Volgens de dochters van het slachtoffer was hun moeder onherkenbaar en werd door artsen gevreesd voor haar leven. De dochters hebben verklaard dat er niets meer over is van de ooit zo krachtige vrouw.
De betrouwbaarheid van de verklaringen van het slachtoffer
Op 05 augustus 2009 heeft slachtoffer [slachtoffer 1] aangifte gedaan van het voorval. Zij heeft verklaard dat zij wakker werd gemaakt of wakker schrok. Zij zag toen aan de linker- en rechterzijde van haar bed een man staan. Het waren geen Nederlanders. Ze hadden een getinte huidskleur en ze waren klein. Verder weet zij zich op dat moment niets meer te herinneren.
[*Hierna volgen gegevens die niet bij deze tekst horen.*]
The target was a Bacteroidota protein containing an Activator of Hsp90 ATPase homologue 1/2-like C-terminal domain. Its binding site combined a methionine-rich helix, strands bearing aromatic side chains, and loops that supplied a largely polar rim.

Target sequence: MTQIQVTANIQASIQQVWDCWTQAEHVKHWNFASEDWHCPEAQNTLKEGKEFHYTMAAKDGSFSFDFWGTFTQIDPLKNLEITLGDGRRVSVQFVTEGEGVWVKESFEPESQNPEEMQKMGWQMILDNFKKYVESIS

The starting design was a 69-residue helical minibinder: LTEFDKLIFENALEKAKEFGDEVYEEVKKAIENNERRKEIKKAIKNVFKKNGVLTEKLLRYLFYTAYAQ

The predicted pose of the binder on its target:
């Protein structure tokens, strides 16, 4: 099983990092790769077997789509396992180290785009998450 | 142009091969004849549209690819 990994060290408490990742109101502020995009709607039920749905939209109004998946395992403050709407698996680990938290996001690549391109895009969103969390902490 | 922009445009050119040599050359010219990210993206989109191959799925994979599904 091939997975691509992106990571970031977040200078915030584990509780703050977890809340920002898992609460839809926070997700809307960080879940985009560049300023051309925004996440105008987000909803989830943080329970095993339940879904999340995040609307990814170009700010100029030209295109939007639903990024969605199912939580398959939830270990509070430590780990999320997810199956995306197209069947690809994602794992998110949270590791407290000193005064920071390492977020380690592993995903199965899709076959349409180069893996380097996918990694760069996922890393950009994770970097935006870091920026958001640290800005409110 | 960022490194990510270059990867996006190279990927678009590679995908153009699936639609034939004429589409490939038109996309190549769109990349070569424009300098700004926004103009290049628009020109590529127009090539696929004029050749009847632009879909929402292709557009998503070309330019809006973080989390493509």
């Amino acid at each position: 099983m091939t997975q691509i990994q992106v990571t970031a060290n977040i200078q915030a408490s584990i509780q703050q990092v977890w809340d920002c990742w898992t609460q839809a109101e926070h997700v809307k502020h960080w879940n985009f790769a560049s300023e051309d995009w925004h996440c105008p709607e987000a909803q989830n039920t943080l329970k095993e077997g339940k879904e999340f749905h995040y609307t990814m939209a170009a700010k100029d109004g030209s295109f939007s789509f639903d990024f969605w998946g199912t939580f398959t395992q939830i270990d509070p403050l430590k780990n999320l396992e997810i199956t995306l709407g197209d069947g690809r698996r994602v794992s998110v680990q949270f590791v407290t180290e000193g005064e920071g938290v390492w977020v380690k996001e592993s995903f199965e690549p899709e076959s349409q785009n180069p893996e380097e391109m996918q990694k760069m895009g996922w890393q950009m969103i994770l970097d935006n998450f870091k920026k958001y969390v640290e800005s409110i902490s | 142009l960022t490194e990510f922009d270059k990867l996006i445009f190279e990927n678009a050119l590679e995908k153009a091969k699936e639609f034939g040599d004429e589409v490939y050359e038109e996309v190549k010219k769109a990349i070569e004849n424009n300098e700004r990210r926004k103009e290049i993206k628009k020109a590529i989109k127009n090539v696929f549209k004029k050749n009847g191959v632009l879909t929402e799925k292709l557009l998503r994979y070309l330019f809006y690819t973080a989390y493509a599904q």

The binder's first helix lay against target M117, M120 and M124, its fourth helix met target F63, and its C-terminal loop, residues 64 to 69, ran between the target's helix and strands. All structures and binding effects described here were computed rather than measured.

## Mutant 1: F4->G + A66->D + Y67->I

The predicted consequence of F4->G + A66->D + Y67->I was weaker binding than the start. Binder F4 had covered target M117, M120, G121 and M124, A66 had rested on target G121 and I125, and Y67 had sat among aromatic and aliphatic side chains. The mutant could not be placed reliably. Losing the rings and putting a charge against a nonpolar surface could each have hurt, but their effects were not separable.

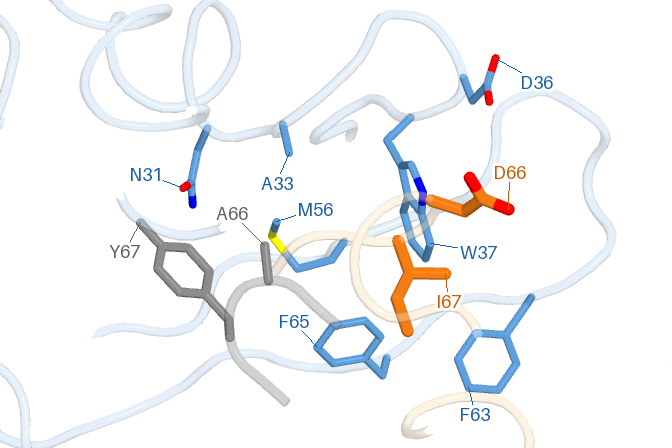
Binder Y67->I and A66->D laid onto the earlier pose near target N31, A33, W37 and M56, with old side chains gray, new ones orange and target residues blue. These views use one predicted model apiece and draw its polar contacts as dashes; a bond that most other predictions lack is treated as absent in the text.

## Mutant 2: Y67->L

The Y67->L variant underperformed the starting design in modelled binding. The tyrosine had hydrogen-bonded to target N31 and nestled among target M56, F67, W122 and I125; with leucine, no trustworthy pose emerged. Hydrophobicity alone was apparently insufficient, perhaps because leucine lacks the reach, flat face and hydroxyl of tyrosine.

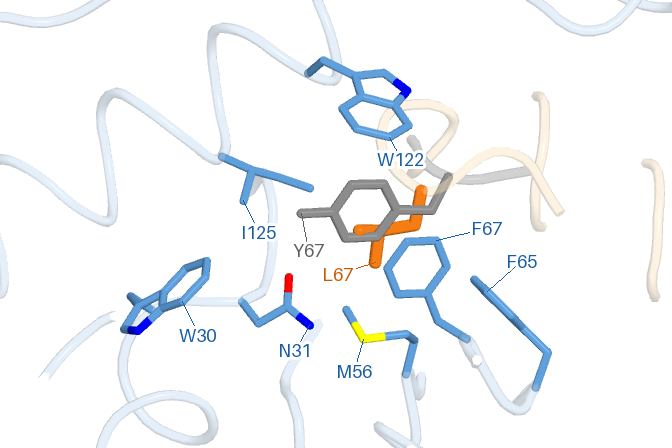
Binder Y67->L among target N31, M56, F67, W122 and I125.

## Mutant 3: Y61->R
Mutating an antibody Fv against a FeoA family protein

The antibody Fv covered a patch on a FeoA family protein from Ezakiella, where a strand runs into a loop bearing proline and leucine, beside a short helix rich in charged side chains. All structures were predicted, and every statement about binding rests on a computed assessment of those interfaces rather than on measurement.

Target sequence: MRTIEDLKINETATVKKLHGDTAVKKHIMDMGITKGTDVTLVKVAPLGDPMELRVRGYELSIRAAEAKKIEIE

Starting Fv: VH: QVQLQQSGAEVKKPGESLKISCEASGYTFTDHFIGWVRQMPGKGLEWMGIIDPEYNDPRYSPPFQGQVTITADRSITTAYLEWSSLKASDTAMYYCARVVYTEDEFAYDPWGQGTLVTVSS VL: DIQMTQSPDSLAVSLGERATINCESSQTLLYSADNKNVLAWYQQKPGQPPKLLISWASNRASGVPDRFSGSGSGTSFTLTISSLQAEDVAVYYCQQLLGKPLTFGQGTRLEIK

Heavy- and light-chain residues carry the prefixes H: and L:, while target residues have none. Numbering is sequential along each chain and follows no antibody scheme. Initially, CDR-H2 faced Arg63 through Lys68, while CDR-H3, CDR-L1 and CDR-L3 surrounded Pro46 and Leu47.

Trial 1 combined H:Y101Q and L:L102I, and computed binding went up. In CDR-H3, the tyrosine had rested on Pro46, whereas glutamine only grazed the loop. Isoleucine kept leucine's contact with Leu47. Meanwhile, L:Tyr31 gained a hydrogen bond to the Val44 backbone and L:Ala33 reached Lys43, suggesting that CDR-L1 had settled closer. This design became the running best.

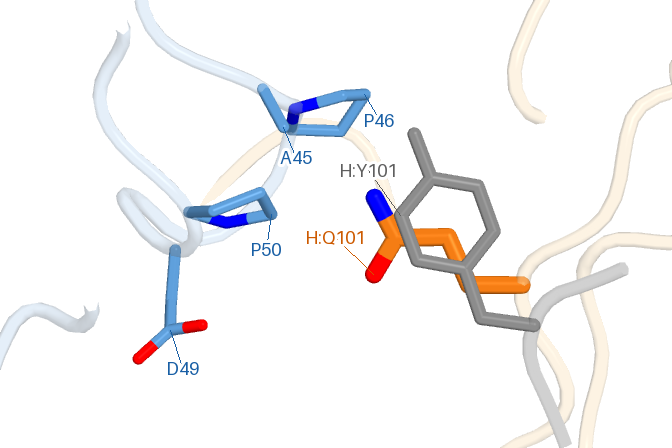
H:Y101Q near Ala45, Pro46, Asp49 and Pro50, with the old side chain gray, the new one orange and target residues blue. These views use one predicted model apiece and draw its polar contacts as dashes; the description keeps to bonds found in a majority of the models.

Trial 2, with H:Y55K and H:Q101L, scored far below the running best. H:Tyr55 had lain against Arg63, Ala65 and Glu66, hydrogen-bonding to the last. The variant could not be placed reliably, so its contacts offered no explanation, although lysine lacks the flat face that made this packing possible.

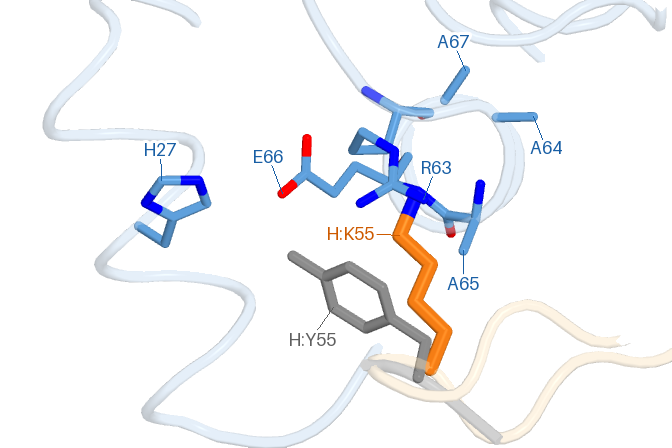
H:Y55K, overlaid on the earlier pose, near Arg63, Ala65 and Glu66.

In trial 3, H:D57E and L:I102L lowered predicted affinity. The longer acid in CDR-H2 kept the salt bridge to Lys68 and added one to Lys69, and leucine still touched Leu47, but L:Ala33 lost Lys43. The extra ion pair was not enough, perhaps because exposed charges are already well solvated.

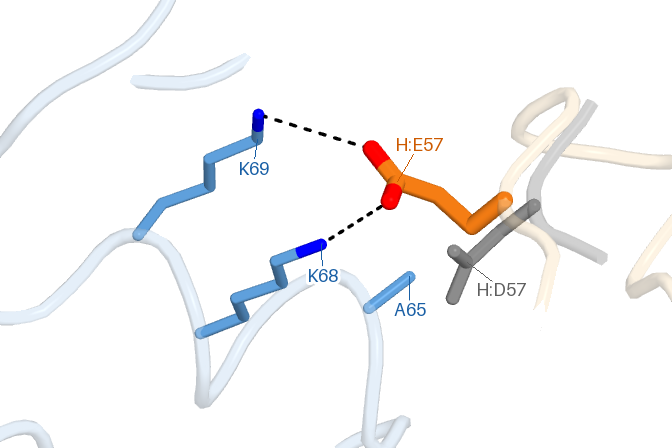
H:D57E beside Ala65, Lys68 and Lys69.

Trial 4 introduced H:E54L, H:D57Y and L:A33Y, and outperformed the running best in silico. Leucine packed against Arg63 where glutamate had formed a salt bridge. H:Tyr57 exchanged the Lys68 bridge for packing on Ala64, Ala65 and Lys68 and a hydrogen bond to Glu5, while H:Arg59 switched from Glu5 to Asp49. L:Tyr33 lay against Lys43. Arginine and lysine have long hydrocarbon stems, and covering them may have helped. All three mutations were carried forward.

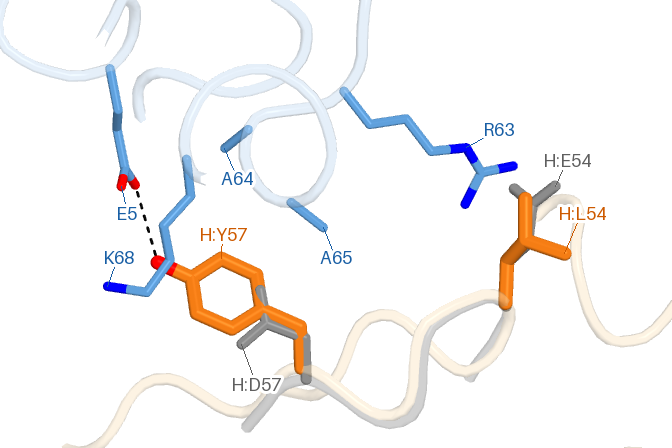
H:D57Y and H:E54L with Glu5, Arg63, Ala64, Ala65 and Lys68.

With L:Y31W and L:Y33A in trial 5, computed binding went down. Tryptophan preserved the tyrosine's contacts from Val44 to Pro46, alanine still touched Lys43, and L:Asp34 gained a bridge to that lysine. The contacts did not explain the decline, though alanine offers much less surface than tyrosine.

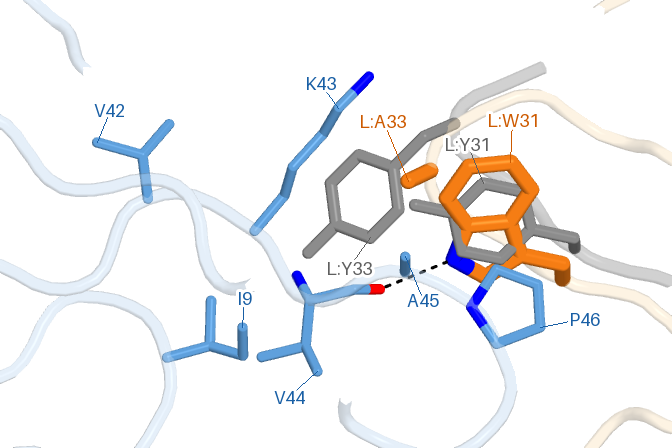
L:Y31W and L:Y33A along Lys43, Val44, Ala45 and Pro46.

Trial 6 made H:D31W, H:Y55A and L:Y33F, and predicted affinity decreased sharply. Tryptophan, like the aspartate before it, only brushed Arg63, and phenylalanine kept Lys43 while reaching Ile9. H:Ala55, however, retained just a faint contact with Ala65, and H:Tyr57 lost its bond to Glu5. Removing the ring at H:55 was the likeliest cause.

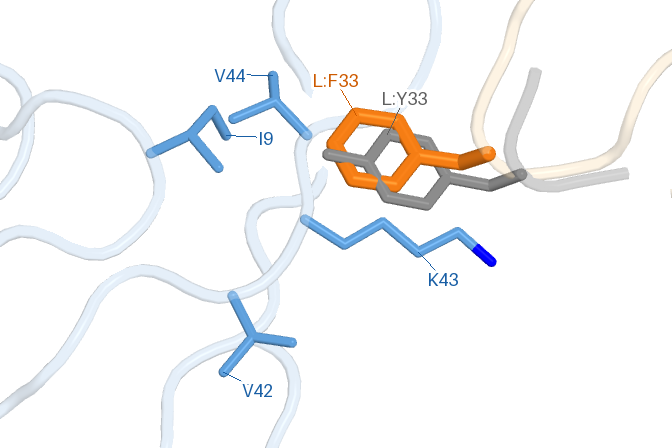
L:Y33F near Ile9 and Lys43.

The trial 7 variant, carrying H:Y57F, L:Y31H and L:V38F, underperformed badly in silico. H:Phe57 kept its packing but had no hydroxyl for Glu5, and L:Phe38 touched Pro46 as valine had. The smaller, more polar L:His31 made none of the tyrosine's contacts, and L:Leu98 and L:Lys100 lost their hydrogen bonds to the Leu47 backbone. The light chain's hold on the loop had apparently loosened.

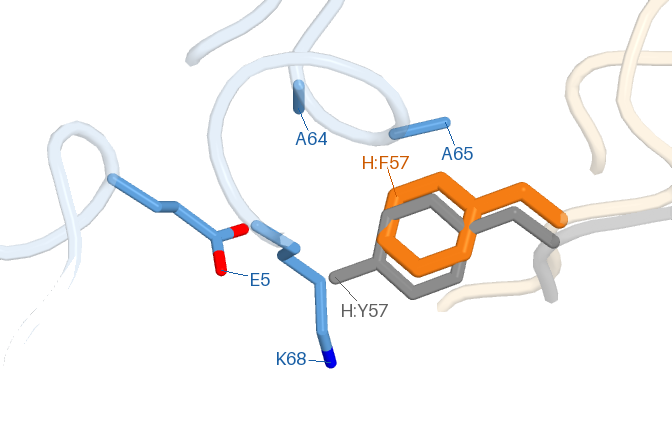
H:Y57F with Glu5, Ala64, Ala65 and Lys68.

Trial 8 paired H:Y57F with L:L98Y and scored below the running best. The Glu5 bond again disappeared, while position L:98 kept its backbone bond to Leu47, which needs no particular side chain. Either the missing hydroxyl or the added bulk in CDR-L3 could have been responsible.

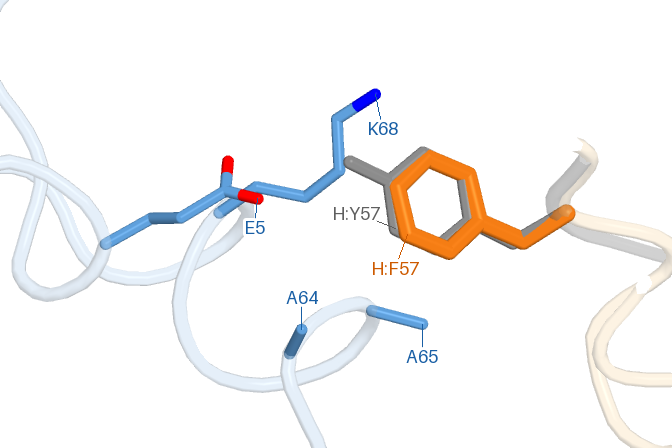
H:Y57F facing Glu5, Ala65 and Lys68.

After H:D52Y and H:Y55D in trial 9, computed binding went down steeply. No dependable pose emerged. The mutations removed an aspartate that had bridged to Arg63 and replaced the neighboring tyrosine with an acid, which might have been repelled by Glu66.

Ten overstaan van de rechter-commissaris, tijdens het verhoor op 21 april 2010, heeft [slachtoffer 1] aanvankelijk over drie personen verklaard. Ze had deze mannen die avond bij een boompje nabij de woning zien staan en dacht dat deze mannen de daders waren van de overval. Ook heeft [slachtoffer 1] bij de rechter-commissaris verklaard dat ‘ze’ haar naar beneden hebben gesleurd. Toen ze beneden op de grond lag in de hal, zag zij de vriend van [getuige 1], aldus [slachtoffer 1]. Daaraan voegde zij toe dat zij hem nu kent als [verdachte]. Voorafgaand aan dat moment had zij niemand gezien, verklaart zij dan. Volgens haar had de jongen in de hal donker, bijna zwart haar, donkere ogen en een beetje een getinte huidskleur. Op enig moment komen toch ook de herinneringen weer boven van de mannen die aan haar bed stonden. Het waren mannen met een rechte pony en lang haar in hun nek. Ook zij hadden een getinte huidskleur, aldus het slachtoffer.
Een surveillant van politie heeft verklaard dat slachtoffer [slachtoffer 1] het in de ambulance op weg naar het ziekenhuis ook over een vriend van [getuige 1] (lees: [getuige 1]) heeft gehad. [slachtoffer 1] vertelde volgens de surveillant dat zij één man had gezien. Het betrof een Nederlandse man met een lengte van 1.80 à 1.95 meter.
De zoon van slachtoffer [slachtoffer 1], [A], heeft verklaard dat hij bij aankomst in de woning van zijn zus, zijn moeder op de grond in de gangkast zag liggen. Op zijn vraag of ze overvallen was, had zij geantwoord dat het die jongen was die wel eens bij [getuige 1] komt.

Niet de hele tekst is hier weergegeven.